Mathew McDougall CEO of SinoTech Media, a company involved in advertising and content, tried to explain at AdTech:
Why is online advertising sold at Cost Per Day in China?
In China - unlike most markets where you buy per click or the number of times an ad has been seen - you buy 24 hours on a site. This goes totally counter to the granularity that the Internet is supposed to bring. Crazy!
1- It is difficult and costly to serve ads specifically.
The technology in China is not good enough to rotate ads in or out. Easier to sell fixed placement ads for a period of time.
2- Momentum
Expectations are set, so it is hard to change the market.
Therefore Alexa.com rules
In the US Alexa has almost gone away, but in China there is now a whole cottage industry set up to see how to game Alexa to make advertising rates go up.
Any other explanations out there?
Technorati Tags: AdTech, AdTech Beijing, Beijing, China, Matthew McDougall, SinoTech
I also saw Dr Matthew McDougall’s presenation today and thought it was interesting point about the Alexa ranking being used to set advertising rates… He also mentioned the recent move toward websites and advertisers wanting using search marketing… this is something we are also considering. He presented very well and gave some good facts woth considering.
I don’t think technology would be a problem. The main reason is the boss don’t really understand online marketing, so they tend to evaluate the effect by traffic rather than click.
I agree with Tangos. The key reason is a lack in sophistication on the side of advertisers. If you analyze your web marketing data effectively, it really does not matter what you buy on, since you are optimizing for CPC (or better Cost per successful landing) anyway.
You get what you measure and as long as advertisers measure CPM as their key metric, Impression (and Alexa rank) will stay important. I am still scared when I hear people using Alexa rank to set prices. I have found their data highly inaccurate for China, even for large web destinations.
Mistyped my blog address. This is the right one http://longmarch.typepad.com. My bad
Hi,
Great blog Thomas. I have a question for you and your users. I have a number of very popular Chinese websites which I run for myself and for various clients but all attempts at advertising monetization have failed. Running CPC ads from Google and Baidu pay next to nothing. Based on my experience with the US market, the sites in question should be earning perhaps 200-500 dollars per day but, in China, I see 2-5 dollars. So, what ad programs are you refering to that pay by the day? If that is where the advertisers are, that’s where I want to be.
Thanks,
Andrew
Hi Andrew!
The ads I am referring to are banner ads on major websites.
Be very interested to hear how your search for a Chinese Internet ad network goes.
One company I met at AdTech that may be of interest is to you is Pixel Media, which runs an ad network.
Andew,
You can also take a look at Mooter Media (www.mootermedia.com) or SioTech Media (www.sinotechmedia.com.cn)… they also both operate performance based ad networks…
Thomas,
Great blog. I guess I could add some further comment from my presentation at ad:tech, Beijing. I made a couple of points on the panel was that referred to ad serving technology and also the nature of maturity of the online ad market.
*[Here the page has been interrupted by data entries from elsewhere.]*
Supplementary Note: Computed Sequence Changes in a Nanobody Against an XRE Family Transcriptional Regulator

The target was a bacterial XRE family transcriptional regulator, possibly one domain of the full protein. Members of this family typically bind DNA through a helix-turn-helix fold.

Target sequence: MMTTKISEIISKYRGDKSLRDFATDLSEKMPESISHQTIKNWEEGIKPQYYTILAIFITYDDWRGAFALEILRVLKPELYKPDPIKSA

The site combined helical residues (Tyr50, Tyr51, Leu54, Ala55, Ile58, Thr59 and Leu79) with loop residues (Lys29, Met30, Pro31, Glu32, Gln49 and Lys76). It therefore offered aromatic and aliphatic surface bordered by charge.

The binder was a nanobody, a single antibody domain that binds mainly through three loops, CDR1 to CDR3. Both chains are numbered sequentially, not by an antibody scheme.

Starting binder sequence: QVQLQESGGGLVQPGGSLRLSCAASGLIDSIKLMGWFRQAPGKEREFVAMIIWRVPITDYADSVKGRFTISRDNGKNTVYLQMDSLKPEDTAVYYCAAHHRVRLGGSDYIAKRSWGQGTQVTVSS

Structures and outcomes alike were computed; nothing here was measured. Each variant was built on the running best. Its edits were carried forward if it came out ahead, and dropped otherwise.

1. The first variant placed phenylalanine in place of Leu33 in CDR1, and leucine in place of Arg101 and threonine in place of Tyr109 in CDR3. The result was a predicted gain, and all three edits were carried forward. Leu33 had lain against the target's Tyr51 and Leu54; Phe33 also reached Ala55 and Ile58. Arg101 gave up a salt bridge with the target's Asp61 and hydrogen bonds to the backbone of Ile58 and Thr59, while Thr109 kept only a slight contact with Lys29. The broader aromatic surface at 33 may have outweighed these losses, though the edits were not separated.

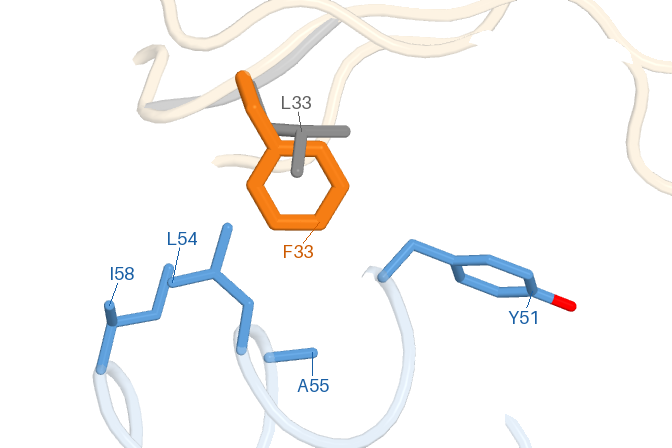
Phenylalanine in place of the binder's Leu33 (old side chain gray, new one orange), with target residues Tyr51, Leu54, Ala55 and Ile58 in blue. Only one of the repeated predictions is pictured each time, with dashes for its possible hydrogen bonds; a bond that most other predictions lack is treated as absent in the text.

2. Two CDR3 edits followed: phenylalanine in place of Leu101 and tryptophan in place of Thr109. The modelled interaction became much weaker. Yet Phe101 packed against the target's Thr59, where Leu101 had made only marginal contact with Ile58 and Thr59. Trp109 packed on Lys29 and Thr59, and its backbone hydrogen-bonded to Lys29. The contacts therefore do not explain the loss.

Firstly, ad serving in China is not new with Double Click and Allyes having been doing this for a long time. Now, SinoTech Media has entered the market with a Chinese ad server called SinoXpress. The point I was making on the panel was that the ad servers being used today tend to be used in websites with at least one sales person and where the website wants to sell banners or display inventory. Sites that are smaller tend to manually manage the display inventory or outsource the ad units to search networks like Google, Baidu etc.
For the sites that have a sales team and sell display advertising tend to use a rate card that sells ads by CPD (cost per day). These rates tend to be justified by the sites level of traffic (validated by Alexia) or UIP. On the panel, I mentioned in my experience that alexia was hardly the right measure as there was a major push for false traffic (to artificially raise the alexa ranking) and that audience was a better gauge for setting value as opposed to reach (page views).
Dr Mathew McDougall
SinoTech Media
Russia is more like China, or at least its leading search engine, Yandex is. I always thought it was because there is a perception of so much fraud/trickery in those two countries that few would pay per click.
The CPC market in China is growing dispite the perception (real and percieved) of click fraud. I see the influx of advertising driving the CPC market at least for the next 12-18 months. I also am seeing a new move towards CPA (sales and leads) becoming more accepted within the vertical publisher community in China. Something that would have been unheard of even a year ago. Look at http://www.sinoads.com.cn to see SinoTech Media’s new CPA network to address this new trend.
Dr Mathew McDougall
SinoTech Media
Alexa in Germany is not so well known,
How important do you think the Alexa rank really?